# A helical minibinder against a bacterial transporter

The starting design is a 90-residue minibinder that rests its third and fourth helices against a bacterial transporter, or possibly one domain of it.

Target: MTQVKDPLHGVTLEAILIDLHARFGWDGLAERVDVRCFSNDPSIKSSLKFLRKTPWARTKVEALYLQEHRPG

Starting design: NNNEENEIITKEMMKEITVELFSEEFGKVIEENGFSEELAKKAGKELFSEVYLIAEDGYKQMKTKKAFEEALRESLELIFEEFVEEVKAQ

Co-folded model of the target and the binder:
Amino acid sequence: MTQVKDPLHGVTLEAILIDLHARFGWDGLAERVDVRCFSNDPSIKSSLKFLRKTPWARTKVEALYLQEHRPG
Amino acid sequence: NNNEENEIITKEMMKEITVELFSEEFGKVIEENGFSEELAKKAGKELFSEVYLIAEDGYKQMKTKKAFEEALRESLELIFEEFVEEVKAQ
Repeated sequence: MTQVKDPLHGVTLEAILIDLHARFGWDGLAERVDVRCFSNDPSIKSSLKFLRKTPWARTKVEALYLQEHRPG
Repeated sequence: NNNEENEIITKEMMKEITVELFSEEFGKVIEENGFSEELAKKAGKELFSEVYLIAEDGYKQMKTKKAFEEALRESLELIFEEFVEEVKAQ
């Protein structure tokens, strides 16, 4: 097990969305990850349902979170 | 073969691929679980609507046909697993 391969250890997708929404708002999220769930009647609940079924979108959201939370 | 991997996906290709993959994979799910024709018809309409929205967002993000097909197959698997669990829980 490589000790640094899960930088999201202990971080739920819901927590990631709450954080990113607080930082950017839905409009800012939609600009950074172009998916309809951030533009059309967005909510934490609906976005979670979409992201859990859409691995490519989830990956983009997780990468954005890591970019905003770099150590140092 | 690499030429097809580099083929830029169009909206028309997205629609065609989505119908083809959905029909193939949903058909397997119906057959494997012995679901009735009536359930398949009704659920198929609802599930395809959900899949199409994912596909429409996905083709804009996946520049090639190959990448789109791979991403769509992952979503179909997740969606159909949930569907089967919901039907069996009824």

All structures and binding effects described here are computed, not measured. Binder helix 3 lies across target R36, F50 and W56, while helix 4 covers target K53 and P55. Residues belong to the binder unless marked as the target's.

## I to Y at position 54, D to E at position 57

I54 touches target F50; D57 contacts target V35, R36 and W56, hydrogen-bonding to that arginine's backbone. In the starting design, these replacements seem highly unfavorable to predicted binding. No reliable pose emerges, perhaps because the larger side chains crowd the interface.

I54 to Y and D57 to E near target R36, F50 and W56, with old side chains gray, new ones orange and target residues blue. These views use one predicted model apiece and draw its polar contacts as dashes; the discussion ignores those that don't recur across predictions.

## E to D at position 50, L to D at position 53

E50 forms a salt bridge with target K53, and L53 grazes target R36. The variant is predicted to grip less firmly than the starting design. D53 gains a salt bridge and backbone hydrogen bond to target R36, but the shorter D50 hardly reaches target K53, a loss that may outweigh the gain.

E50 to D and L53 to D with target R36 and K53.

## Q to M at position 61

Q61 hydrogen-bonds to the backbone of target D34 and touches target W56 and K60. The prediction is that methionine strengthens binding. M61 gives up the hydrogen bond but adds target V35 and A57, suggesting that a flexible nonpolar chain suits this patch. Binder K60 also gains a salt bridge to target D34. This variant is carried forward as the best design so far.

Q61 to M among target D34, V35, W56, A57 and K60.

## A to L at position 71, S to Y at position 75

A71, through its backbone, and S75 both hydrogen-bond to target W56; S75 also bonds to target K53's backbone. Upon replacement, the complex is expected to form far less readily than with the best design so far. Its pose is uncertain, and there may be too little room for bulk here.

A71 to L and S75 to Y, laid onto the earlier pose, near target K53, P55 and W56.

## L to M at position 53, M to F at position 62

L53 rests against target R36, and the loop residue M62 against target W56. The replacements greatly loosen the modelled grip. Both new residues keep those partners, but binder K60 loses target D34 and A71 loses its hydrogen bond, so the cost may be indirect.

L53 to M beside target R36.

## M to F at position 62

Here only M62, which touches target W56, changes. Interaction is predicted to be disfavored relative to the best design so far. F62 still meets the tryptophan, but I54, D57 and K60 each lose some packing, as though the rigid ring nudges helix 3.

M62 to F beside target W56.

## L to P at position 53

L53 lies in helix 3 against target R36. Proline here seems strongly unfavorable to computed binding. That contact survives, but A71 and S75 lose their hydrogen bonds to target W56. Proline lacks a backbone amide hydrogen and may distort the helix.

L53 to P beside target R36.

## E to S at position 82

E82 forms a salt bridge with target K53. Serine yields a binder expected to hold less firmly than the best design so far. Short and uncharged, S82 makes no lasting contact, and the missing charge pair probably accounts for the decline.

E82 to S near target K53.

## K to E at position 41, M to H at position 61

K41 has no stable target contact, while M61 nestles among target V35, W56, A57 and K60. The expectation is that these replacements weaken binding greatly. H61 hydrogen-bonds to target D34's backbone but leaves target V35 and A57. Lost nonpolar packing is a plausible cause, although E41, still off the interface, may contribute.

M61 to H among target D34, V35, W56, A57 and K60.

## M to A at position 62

----

Each line in the listing above that contains "near" should be copied.

I54 to Y and D57 to E near target R36, F50 and W56, with old side chains gray, new ones orange and target residues blue. These views use one predicted model apiece and draw its polar contacts as dashes; the discussion ignores those that don't recur across predictions.
A71 to L and S75 to Y, laid onto the earlier pose, near target K53, P55 and W56.
E82 to S near target K53.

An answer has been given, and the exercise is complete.